- **What needs to be done**: Look through the entries below and say how many lines contain the string "modelled". Give the number only.
****************
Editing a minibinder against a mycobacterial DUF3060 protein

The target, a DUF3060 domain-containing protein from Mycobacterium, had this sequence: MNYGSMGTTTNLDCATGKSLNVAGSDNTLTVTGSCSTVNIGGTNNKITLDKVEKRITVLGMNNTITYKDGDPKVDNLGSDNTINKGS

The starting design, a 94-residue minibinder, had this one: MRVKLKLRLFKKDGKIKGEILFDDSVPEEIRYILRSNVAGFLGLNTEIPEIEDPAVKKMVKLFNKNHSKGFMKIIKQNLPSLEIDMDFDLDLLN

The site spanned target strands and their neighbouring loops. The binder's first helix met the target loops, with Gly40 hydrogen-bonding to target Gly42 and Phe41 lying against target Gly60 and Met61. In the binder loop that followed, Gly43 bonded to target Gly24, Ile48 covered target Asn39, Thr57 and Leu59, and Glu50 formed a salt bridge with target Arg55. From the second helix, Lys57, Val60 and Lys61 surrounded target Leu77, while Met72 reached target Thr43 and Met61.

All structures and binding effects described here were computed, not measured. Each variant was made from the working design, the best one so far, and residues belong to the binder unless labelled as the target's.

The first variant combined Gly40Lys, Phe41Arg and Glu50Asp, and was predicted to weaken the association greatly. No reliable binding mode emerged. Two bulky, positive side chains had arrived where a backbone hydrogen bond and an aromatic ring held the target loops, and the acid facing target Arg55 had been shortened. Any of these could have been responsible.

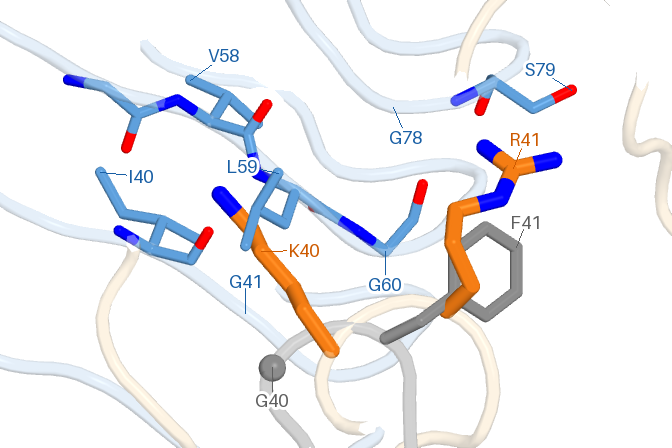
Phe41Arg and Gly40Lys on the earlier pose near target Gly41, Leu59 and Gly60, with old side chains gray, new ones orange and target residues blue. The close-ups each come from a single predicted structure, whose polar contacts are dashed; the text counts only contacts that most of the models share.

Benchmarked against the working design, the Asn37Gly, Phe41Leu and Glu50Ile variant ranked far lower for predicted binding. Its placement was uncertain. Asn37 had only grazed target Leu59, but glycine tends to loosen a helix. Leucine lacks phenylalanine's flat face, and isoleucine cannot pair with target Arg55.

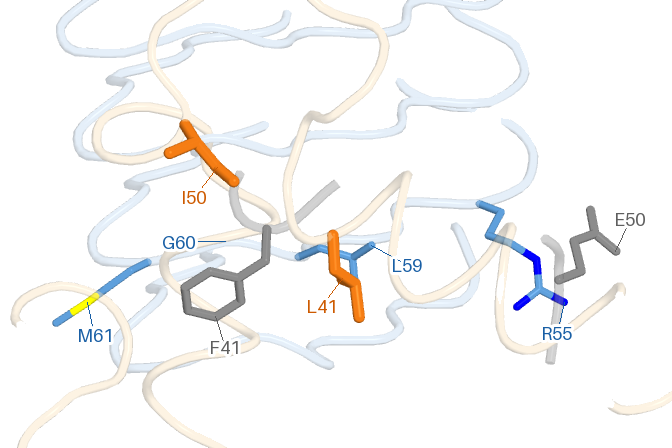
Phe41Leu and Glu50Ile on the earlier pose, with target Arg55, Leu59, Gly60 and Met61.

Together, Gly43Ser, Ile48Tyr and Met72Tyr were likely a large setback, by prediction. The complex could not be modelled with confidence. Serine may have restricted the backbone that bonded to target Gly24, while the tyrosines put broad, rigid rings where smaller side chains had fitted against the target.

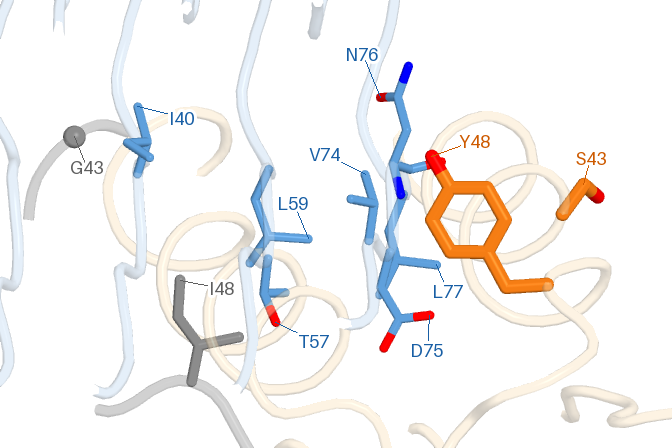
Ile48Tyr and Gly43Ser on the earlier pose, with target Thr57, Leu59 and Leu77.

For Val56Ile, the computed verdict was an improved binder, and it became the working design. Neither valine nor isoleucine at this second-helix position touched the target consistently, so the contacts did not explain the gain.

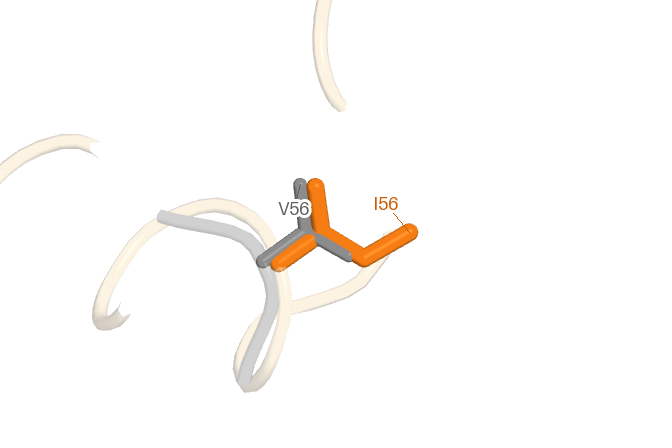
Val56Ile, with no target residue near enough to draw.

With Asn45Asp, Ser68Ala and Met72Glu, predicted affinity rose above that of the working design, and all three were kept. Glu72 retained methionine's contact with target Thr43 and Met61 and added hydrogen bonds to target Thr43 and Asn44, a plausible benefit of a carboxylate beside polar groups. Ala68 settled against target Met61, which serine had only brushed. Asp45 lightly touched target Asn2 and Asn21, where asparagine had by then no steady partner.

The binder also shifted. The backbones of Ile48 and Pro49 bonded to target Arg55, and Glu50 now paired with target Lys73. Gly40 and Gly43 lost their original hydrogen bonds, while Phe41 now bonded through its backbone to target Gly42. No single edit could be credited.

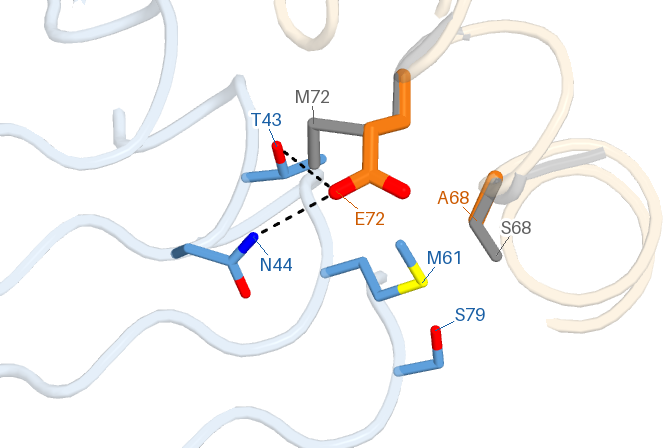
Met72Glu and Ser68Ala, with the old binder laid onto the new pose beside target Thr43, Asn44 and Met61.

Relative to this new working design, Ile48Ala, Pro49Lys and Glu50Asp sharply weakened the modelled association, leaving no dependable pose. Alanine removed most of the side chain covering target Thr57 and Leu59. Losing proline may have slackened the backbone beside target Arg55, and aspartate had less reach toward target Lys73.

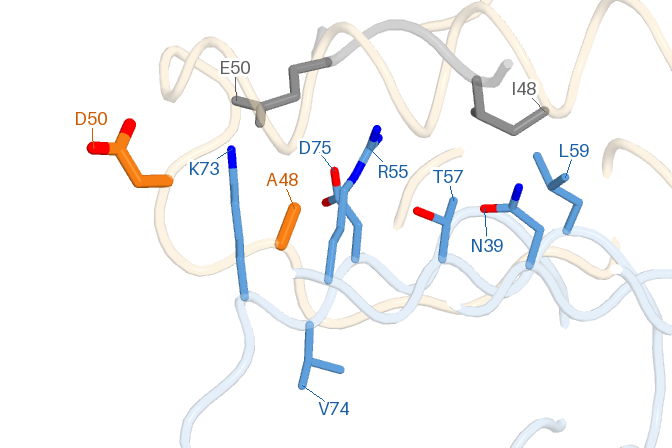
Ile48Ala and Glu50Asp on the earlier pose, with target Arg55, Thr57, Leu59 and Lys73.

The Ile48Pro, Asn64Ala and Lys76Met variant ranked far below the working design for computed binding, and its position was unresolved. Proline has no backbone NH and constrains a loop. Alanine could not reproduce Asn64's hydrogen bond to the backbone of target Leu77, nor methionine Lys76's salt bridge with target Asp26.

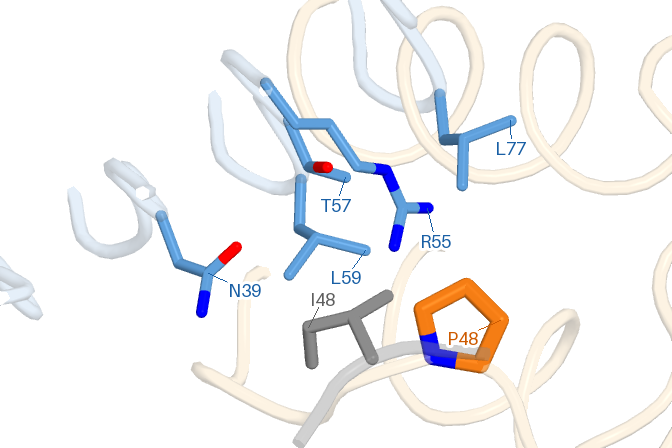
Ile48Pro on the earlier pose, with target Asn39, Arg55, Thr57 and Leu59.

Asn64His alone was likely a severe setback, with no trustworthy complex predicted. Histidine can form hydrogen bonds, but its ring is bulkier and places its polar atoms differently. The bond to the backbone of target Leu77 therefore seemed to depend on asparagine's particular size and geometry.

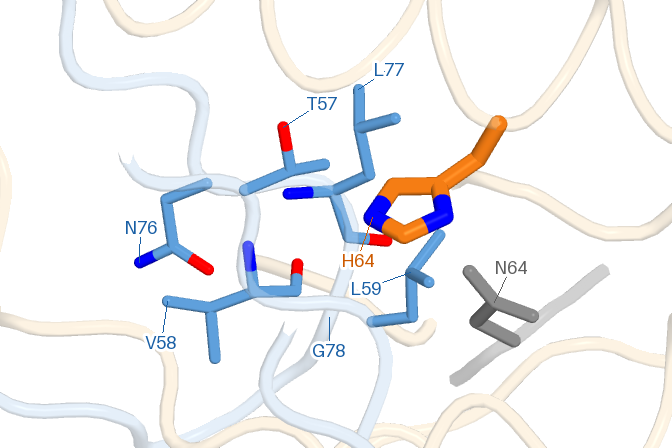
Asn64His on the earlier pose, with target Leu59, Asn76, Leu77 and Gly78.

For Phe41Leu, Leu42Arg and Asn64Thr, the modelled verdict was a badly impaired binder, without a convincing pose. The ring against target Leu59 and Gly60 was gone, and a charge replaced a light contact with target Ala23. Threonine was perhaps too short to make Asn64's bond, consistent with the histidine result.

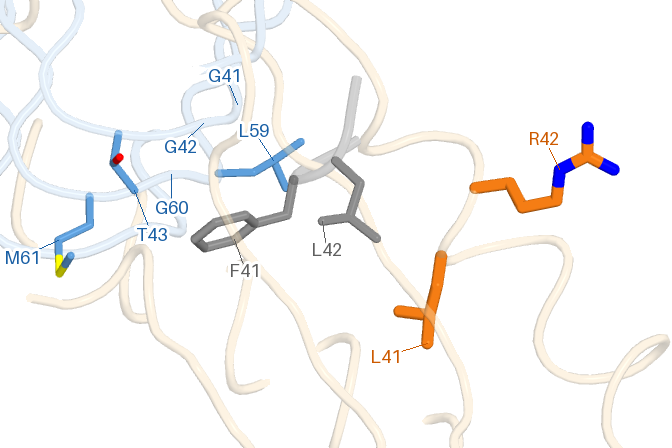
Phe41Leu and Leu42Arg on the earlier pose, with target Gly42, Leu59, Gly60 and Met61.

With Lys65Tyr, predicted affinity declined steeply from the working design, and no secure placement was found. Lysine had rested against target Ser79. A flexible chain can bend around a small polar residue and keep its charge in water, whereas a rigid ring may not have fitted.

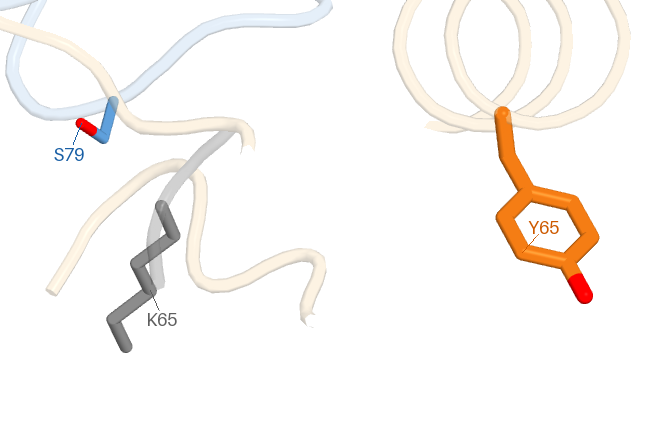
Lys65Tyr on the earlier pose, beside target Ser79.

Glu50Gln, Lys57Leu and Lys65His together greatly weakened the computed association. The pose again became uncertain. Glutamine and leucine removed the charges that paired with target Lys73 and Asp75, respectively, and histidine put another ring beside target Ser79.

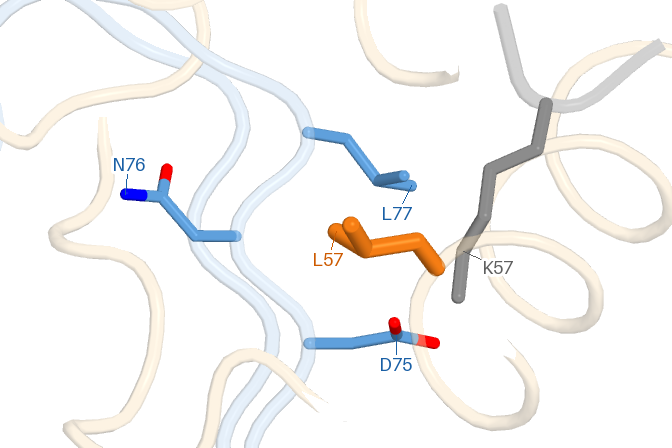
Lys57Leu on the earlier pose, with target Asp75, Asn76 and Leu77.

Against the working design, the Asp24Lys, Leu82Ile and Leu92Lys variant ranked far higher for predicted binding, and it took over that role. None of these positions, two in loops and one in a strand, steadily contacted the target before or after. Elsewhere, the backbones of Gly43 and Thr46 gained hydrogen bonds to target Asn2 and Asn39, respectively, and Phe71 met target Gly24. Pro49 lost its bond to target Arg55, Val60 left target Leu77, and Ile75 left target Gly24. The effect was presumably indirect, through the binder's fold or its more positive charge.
****************
- **Output**: 3